The supernatural and horror elements that the series is known for also goes hand-in-hand with the question of sanity. This is most notable in Silent Hill 2, where pretty much every character is, in some way, struggling with their pasts which have driven them mad. Who can forget the line in Silent Hill 3 where Vincent says to Heather, “they look like monsters to you!” What could that mean, is Heather hallucinating? Perhaps it’s just Vincent committing a nice little mindfuck on both you and your avatar. Either way, the events throughout the film shouldn’t be assumed to be truth. The supernatural must have elements of it that imply psychosis. By the end of it, we shouldn’t be sure what was real and what wasn’t.

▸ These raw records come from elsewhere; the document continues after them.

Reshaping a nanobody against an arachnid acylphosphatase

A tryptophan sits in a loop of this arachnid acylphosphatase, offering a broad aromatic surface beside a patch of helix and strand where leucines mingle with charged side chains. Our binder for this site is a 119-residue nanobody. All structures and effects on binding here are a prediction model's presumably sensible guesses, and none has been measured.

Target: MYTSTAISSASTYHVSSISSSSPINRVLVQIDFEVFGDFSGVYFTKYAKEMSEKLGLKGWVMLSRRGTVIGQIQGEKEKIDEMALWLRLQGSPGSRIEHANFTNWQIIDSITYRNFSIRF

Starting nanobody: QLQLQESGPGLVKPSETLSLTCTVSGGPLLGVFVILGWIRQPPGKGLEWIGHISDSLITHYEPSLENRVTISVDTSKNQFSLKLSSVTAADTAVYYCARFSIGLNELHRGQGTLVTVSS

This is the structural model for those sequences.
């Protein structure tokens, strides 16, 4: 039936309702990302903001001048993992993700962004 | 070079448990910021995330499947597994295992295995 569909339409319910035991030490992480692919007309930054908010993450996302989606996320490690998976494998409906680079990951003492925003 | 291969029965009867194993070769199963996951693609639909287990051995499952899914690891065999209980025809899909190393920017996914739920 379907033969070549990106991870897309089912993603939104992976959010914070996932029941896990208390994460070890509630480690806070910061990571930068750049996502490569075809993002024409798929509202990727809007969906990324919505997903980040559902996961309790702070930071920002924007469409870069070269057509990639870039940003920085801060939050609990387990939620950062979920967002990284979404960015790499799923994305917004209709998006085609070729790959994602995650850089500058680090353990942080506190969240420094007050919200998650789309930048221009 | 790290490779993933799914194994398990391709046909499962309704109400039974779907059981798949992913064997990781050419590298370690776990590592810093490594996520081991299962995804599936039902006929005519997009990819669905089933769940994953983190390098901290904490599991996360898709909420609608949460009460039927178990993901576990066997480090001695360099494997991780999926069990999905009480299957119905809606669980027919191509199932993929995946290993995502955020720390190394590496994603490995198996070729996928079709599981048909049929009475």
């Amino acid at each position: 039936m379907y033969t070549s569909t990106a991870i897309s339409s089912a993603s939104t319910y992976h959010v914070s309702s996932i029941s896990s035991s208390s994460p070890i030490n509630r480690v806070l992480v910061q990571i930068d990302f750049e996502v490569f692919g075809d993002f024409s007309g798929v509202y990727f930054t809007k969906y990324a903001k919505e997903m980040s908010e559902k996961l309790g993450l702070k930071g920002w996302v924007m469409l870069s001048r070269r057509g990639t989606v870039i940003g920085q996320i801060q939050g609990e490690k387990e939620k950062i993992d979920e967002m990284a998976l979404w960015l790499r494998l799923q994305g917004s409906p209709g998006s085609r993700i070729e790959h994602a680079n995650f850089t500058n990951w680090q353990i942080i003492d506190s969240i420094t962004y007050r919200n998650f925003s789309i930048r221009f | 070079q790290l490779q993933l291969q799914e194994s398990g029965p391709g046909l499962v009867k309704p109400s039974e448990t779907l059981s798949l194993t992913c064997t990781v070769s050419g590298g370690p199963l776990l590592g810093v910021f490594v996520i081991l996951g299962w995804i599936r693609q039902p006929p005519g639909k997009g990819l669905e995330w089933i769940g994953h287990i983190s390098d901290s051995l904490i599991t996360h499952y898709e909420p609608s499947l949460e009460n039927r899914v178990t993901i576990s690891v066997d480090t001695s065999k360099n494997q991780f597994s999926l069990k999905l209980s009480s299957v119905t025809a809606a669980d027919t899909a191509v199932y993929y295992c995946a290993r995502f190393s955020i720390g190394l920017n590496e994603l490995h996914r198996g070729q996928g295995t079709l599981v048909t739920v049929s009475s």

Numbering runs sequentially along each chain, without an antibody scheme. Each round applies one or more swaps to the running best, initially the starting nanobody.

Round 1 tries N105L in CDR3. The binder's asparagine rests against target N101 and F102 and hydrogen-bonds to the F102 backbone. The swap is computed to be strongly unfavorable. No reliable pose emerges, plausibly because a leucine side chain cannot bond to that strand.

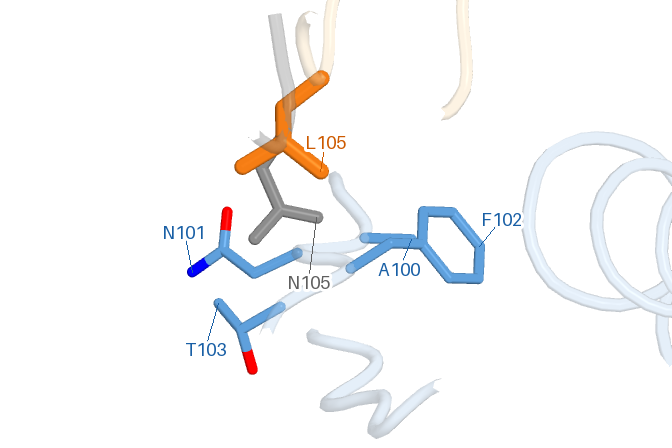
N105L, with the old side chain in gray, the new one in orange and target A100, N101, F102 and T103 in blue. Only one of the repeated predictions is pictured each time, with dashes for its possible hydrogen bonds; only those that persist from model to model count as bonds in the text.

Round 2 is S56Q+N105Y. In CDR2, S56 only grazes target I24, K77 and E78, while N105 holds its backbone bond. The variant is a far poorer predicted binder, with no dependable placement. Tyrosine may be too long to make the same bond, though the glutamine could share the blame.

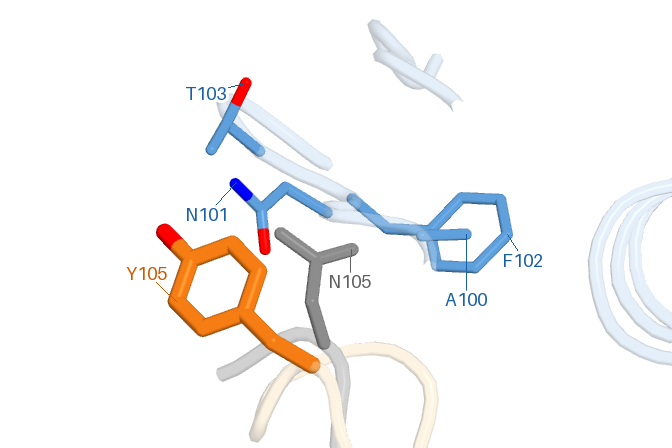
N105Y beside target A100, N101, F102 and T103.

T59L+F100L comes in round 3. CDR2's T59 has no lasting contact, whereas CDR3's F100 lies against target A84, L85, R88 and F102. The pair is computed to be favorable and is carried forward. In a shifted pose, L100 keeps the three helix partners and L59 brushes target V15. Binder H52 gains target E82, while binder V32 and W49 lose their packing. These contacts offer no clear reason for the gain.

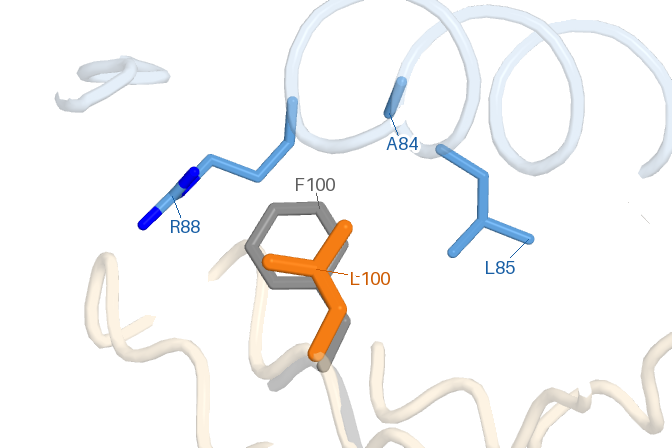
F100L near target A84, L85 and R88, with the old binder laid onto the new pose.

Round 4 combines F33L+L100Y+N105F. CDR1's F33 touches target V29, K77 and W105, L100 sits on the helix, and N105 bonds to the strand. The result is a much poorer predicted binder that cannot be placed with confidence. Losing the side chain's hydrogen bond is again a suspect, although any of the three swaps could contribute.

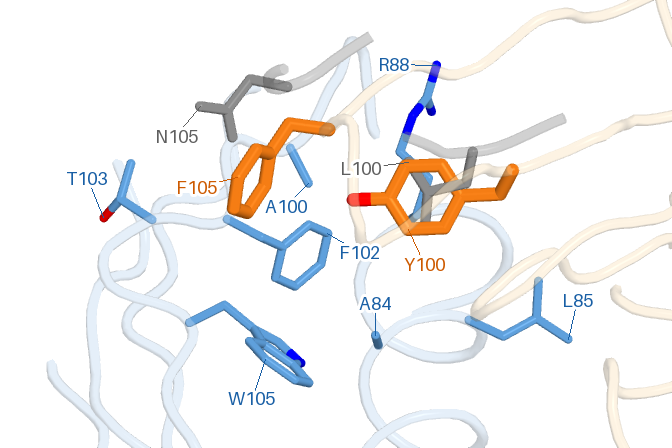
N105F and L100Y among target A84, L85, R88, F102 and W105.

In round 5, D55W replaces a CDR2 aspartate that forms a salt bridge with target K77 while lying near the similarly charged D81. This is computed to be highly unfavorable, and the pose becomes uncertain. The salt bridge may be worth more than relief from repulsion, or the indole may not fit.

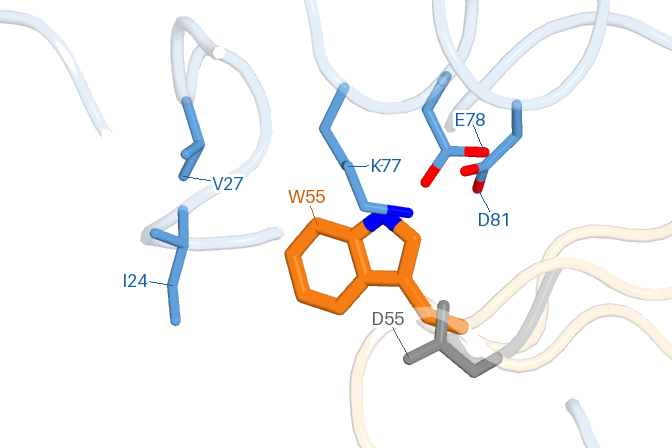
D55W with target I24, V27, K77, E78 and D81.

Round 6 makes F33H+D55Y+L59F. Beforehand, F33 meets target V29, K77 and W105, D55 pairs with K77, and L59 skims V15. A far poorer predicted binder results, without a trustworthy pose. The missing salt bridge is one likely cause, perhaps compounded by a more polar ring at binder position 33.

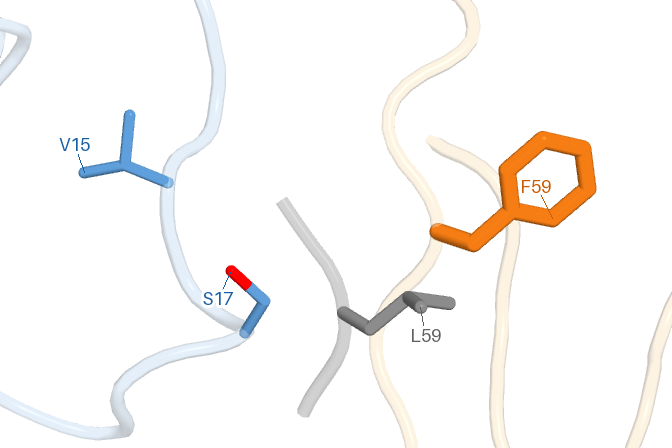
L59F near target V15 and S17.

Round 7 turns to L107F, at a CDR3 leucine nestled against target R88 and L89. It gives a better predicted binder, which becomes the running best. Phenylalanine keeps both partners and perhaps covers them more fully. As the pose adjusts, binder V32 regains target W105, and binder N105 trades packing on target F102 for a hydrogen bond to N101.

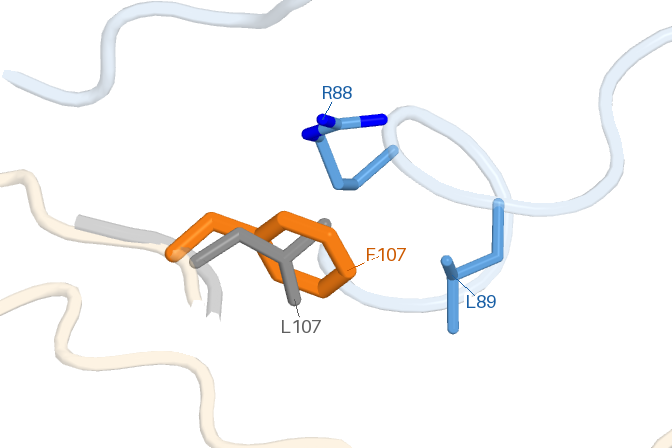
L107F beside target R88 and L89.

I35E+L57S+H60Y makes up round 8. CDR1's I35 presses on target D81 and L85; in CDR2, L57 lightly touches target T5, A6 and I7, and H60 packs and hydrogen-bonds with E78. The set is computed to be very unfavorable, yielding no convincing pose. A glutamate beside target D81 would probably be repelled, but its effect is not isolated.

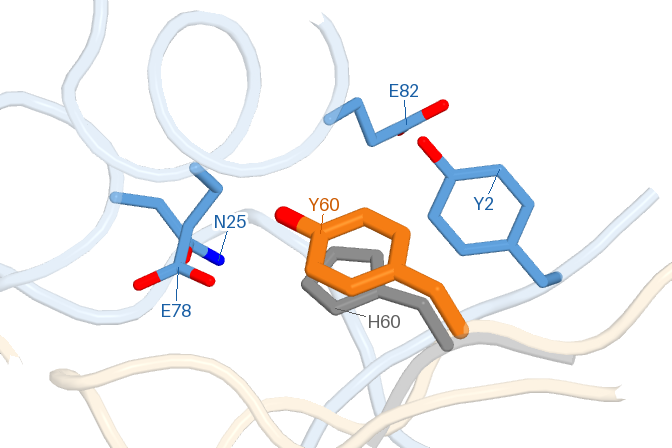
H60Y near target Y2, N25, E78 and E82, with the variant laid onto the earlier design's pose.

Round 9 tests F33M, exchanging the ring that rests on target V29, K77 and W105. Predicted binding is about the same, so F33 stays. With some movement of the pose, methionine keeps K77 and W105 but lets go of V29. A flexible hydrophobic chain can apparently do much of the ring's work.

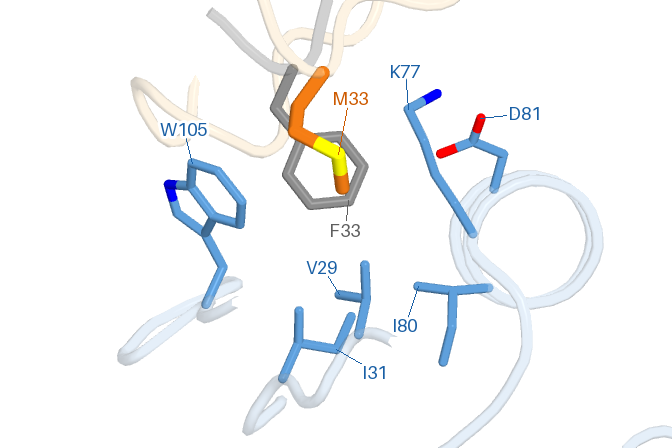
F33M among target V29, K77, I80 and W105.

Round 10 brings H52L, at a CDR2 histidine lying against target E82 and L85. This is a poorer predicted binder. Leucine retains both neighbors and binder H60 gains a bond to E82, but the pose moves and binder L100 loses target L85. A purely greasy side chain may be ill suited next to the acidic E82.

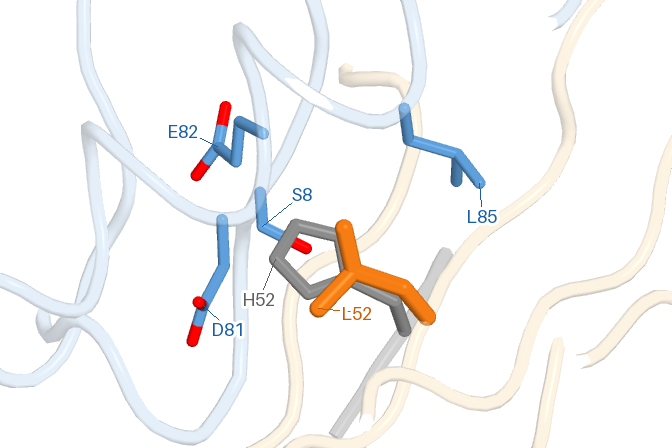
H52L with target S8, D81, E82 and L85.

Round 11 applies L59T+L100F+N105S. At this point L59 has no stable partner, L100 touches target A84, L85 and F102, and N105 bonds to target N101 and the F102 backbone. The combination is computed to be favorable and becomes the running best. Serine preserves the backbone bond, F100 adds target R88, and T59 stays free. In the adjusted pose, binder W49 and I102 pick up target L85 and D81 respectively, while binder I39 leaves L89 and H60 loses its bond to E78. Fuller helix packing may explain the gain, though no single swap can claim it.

I love him too, but I don't want to see him unless a character like James somehow figures into the plot!
Finally, Pyramid Head shouldn’t be shoehorned into the story. That monster maybe iconic, but it makes very little sense to have him show up and wreck shit if he isn’t a character’s manifestation of their own guilt. The purpose of this creature is not even some subtle metaphor to be divined – James Sunderland realizes this himself and it a pretty climatic moment in the game.
Until this happens, perhaps you should just go and watch Jacob’s Ladder. This classic is not just an inspiration to the games, but also quite a bit better than the Silent Hill movie we got.